There are other ways to affect threads, but that's the basics. You can read more details in the Java concurrency tutorial.
I tried to make a event dispatcher in Java that will dispatch events as threads. So all the EventListener classes are essentially implemented the Runnable class. Like how firing of events work traditionally, a method in the event dispatcher class loops through a list of EventListeners and then invoke their handler method, except that this time, I invoke these handler as threads by putting the listeners into new Thread(handlerObject).start().
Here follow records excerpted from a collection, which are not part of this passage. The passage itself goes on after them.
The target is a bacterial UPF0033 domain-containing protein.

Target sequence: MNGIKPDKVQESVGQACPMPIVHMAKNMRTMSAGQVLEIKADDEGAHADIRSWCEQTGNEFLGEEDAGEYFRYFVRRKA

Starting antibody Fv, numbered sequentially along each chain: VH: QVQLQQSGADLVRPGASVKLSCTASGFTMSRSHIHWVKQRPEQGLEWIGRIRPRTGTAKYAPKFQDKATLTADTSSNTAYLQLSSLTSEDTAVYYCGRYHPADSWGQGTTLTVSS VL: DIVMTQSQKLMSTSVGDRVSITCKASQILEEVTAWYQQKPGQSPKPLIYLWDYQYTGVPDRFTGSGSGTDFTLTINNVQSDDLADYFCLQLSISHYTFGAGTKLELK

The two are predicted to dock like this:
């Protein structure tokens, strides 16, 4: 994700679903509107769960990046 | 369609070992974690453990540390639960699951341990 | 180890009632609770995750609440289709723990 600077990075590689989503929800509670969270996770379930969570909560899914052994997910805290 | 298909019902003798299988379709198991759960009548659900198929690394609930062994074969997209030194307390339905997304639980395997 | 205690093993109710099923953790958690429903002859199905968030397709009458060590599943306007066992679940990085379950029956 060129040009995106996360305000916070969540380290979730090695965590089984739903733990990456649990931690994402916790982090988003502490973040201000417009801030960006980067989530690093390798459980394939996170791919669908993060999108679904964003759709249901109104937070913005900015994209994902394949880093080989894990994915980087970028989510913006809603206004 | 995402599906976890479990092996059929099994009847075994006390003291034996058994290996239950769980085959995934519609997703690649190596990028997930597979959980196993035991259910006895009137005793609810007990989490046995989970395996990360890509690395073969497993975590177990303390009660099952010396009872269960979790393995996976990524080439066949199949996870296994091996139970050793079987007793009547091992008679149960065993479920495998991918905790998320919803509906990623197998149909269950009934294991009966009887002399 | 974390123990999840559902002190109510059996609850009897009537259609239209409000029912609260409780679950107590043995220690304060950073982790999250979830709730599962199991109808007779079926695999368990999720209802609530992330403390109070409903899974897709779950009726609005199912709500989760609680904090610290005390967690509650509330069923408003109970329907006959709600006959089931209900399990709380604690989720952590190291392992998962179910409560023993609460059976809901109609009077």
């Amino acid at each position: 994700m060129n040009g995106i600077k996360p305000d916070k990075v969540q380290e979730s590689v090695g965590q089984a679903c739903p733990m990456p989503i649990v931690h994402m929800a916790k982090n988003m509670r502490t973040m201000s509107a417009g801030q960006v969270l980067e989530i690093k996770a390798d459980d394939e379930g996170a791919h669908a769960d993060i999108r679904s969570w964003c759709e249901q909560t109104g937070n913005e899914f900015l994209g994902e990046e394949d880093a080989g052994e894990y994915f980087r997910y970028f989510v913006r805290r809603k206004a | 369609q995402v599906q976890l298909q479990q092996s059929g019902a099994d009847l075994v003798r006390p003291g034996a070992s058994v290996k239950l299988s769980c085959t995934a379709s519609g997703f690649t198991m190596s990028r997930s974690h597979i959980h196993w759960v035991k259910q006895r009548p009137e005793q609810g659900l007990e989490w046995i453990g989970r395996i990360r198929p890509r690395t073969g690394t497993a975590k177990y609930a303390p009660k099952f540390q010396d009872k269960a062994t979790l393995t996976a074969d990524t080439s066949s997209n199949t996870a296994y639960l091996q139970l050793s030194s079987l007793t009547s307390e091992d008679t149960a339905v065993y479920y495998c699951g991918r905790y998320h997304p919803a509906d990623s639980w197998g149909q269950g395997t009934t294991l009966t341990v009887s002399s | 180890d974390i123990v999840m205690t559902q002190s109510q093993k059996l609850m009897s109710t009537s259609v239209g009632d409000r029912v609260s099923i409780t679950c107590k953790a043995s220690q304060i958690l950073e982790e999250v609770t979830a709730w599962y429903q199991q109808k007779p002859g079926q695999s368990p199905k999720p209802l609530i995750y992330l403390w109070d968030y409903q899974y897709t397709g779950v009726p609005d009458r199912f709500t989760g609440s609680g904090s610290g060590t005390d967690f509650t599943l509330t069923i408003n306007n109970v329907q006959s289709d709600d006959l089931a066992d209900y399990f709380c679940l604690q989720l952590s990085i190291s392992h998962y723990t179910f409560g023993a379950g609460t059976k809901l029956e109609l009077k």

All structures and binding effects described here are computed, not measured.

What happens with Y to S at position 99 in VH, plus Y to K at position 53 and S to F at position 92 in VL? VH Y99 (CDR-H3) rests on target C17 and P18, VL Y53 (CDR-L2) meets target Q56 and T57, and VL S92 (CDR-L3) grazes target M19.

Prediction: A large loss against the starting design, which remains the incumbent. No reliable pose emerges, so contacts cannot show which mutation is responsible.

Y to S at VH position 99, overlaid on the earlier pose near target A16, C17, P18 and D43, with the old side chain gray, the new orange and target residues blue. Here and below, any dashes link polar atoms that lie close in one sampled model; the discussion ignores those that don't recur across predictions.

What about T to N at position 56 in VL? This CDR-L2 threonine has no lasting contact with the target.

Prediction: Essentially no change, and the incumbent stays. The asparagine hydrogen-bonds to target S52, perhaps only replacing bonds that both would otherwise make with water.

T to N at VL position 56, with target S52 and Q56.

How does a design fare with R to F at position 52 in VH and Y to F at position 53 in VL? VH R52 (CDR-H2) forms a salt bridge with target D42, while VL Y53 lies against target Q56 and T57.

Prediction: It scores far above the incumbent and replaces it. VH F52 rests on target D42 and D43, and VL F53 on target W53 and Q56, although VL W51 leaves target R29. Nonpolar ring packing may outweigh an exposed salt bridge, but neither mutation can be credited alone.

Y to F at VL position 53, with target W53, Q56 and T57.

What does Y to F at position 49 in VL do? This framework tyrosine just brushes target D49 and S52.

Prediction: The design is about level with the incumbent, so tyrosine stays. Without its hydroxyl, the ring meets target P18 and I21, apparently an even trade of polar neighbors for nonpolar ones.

The actual handling is done in the run() method in the EventListener.
So it looks something like:
for(EventListener listener : listenerList) {
if(listener instanceof Runnable)
new Thread(listener).start();
}
So all instructions to handle the event in the listener are put inside the run() method, which will be executed when the thread.start().
But the problem is the threads often go into a situation where one of the threads got stuck somewhere and didn't manage to continue. Sometimes, several threads may also get stuck while some managed to run through all instructions in the run() method in the listener. I looked up and this sounds like what it is called a deadlock.
I tried to put the "synchronized" modifier to all my methods but it still has this problem. I thought the synchronized keyword would simply just queue any threads trying to run a similar method until a current thread running the method has finished. But this doesn't solve the problem still. Why doesn't synchronized solve the problem especially when I already have it on all my methods and it should queue any concurrent access that may potentially cause a deadlock? I didn't use any wait() or notify() methods. Just a simple event dispatcher that attempts to run its event listener as a thread.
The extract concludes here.